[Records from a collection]
▶
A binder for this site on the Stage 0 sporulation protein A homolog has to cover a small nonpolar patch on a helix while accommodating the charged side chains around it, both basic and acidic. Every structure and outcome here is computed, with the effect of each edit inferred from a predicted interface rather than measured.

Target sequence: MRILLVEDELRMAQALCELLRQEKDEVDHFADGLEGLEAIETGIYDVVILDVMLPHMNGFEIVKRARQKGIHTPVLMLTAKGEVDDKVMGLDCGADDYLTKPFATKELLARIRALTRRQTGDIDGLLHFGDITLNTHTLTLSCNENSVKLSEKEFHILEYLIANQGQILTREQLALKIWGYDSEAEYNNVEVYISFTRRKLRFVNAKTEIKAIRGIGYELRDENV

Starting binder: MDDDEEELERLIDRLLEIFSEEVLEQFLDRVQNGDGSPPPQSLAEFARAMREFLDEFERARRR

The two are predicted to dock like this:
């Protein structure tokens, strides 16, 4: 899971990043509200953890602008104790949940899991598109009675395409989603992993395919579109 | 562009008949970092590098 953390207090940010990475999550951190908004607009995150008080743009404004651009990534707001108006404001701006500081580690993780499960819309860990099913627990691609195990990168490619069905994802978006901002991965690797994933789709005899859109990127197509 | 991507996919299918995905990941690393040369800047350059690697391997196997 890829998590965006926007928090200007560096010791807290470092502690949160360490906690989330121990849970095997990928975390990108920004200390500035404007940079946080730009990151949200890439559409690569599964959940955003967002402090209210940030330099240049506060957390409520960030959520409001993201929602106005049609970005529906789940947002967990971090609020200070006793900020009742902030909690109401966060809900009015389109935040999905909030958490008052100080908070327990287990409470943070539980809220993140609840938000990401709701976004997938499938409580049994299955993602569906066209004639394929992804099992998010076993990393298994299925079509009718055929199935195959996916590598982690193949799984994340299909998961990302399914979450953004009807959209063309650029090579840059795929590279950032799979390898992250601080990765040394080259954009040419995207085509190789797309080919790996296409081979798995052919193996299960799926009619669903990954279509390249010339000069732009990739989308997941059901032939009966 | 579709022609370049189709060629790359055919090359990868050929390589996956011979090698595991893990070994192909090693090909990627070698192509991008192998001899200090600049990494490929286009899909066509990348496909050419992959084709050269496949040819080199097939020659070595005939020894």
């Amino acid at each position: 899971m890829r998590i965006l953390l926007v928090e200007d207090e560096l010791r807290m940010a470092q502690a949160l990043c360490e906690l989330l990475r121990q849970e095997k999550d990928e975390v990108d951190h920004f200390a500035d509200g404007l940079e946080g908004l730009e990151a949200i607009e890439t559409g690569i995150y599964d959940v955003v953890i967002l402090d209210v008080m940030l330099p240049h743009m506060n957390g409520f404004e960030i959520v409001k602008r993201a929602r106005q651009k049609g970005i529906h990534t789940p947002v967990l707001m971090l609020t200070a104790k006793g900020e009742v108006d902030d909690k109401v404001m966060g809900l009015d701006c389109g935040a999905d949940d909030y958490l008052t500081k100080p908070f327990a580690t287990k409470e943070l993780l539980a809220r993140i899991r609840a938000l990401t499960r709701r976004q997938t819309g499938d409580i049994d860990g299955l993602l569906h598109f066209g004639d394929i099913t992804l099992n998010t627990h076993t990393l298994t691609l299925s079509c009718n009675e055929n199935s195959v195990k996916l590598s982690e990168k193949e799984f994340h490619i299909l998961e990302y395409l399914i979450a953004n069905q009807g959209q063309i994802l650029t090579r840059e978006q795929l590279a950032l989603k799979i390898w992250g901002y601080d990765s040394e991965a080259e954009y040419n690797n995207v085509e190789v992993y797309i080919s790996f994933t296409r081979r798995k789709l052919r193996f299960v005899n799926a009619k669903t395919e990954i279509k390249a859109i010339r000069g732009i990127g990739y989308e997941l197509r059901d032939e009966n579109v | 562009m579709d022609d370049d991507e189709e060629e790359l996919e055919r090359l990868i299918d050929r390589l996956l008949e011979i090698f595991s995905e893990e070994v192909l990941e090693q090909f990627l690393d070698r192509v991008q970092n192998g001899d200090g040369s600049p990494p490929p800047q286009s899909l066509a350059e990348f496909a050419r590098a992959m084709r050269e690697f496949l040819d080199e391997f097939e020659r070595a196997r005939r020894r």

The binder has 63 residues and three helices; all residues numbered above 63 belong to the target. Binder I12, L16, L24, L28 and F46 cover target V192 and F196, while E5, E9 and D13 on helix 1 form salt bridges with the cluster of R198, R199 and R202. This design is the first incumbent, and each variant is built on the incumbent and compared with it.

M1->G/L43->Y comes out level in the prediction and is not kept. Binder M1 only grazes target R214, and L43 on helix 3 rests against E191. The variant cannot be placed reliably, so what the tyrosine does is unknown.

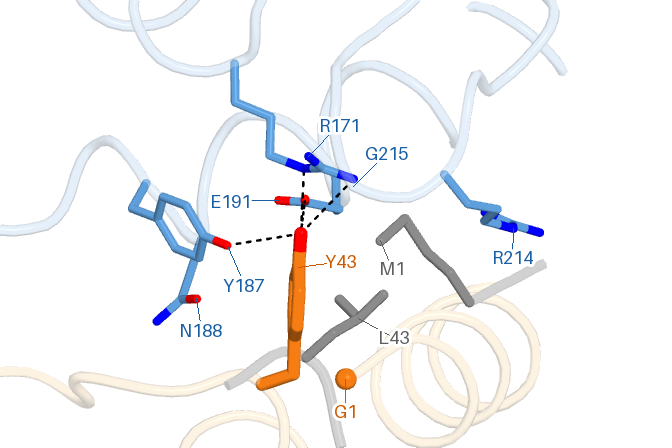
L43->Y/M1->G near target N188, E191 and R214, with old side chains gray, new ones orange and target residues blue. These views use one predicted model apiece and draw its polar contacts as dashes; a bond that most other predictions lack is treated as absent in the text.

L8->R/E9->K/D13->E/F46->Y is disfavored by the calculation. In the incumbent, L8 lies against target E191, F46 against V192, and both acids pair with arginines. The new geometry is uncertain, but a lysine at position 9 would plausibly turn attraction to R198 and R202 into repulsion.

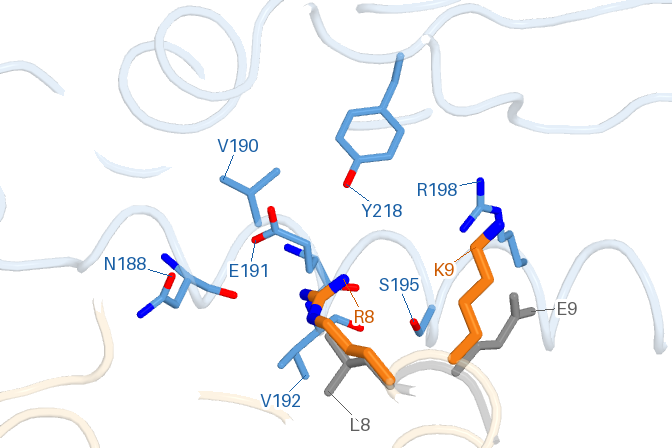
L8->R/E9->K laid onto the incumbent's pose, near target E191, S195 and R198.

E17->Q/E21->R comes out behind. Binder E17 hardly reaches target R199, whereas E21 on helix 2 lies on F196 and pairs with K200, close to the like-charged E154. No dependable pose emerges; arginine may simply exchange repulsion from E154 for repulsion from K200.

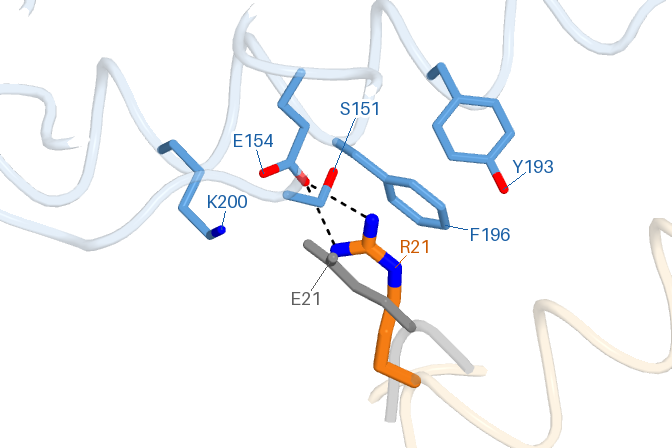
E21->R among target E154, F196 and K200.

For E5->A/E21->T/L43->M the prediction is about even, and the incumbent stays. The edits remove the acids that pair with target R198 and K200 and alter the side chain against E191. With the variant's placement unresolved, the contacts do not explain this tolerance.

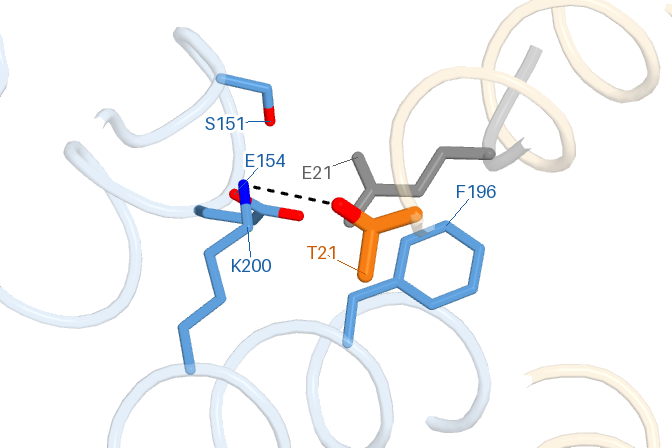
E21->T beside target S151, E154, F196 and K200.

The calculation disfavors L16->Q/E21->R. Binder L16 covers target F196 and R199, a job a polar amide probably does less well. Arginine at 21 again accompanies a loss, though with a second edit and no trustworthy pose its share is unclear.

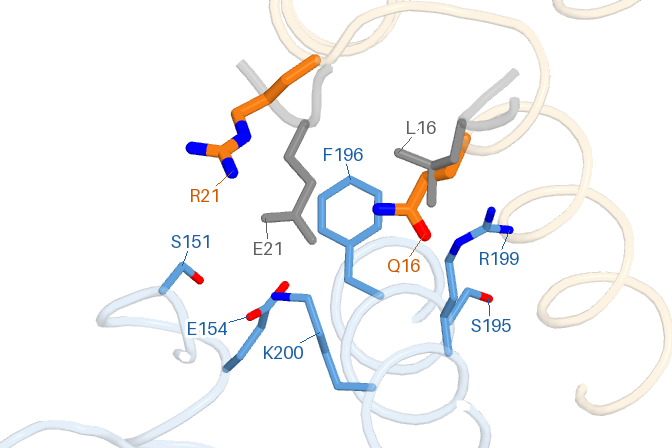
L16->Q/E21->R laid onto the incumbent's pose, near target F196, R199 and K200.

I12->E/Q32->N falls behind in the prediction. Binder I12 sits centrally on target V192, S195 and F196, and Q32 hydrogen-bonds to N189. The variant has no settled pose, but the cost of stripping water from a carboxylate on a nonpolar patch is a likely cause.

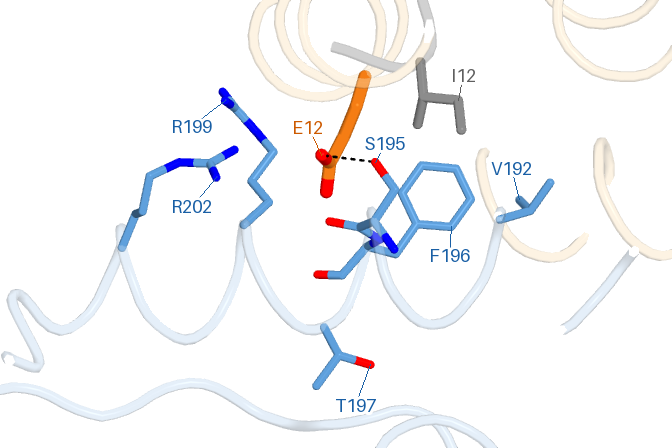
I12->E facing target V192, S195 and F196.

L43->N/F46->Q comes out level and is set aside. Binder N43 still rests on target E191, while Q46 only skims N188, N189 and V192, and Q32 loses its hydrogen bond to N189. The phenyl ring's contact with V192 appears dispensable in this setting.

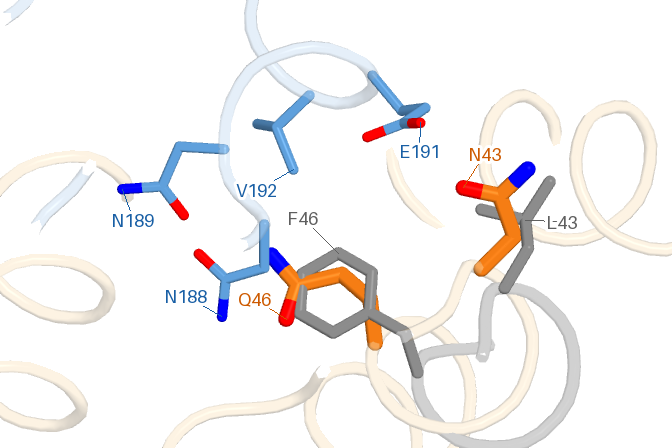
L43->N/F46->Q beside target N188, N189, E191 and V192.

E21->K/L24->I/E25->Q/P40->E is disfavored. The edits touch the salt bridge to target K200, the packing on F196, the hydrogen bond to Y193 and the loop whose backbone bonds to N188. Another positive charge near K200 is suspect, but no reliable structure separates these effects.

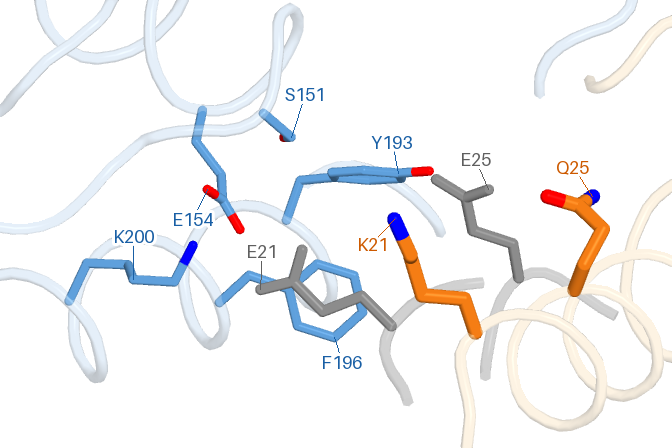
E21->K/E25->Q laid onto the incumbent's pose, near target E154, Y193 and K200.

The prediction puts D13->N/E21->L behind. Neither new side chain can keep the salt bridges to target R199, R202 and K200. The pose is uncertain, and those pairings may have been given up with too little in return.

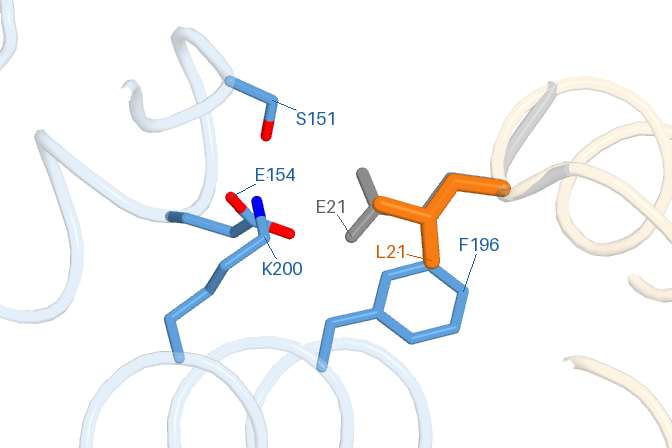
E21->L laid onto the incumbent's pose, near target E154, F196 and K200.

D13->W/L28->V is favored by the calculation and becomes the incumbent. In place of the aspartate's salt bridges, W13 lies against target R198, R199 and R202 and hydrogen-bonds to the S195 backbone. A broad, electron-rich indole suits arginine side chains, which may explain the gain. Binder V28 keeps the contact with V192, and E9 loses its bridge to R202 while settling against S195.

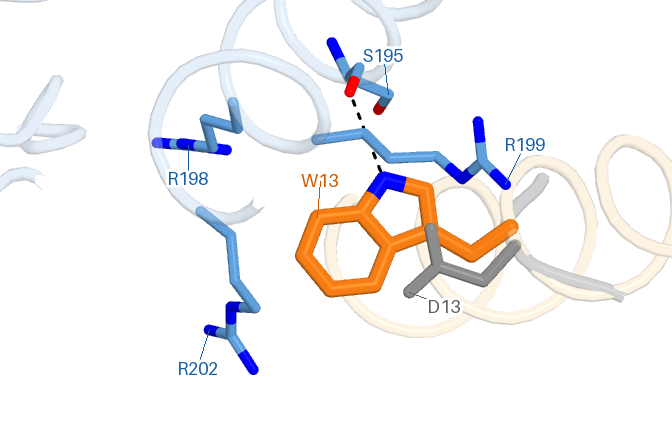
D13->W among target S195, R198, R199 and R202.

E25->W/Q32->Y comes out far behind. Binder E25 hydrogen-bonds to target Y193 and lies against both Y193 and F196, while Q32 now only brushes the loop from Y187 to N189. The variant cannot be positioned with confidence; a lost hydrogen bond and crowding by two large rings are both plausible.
◀
Write out again exactly the lines above from the one with "L16->Q/E21->R laid onto" through the one with "D13->W/L28->V is favored", adding no other lines and no pictures.

• [ANSWER BELOW]:
L16->Q/E21->R laid onto the incumbent's pose, near target F196, R199 and K200.

I12->E/Q32->N falls behind in the prediction. Binder I12 sits centrally on target V192, S195 and F196, and Q32 hydrogen-bonds to N189. The variant has no settled pose, but the cost of stripping water from a carboxylate on a nonpolar patch is a likely cause.

I12->E facing target V192, S195 and F196.

L43->N/F46->Q comes out level and is set aside. Binder N43 still rests on target E191, while Q46 only skims N188, N189 and V192, and Q32 loses its hydrogen bond to N189. The phenyl ring's contact with V192 appears dispensable in this setting.

L43->N/F46->Q beside target N188, N189, E191 and V192.

E21->K/L24->I/E25->Q/P40->E is disfavored. The edits touch the salt bridge to target K200, the packing on F196, the hydrogen bond to Y193 and the loop whose backbone bonds to N188. Another positive charge near K200 is suspect, but no reliable structure separates these effects.

E21->K/E25->Q laid onto the incumbent's pose, near target E154, Y193 and K200.

The prediction puts D13->N/E21->L behind. Neither new side chain can keep the salt bridges to target R199, R202 and K200. The pose is uncertain, and those pairings may have been given up with too little in return.

E21->L laid onto the incumbent's pose, near target E154, F196 and K200.

D13->W/L28->V is favored by the calculation and becomes the incumbent. In place of the aspartate's salt bridges, W13 lies against target R198, R199 and R202 and hydrogen-bonds to the S195 backbone. A broad, electron-rich indole suits arginine side chains, which may explain the gain. Binder V28 keeps the contact with V192, and E9 loses its bridge to R202 while settling against S195.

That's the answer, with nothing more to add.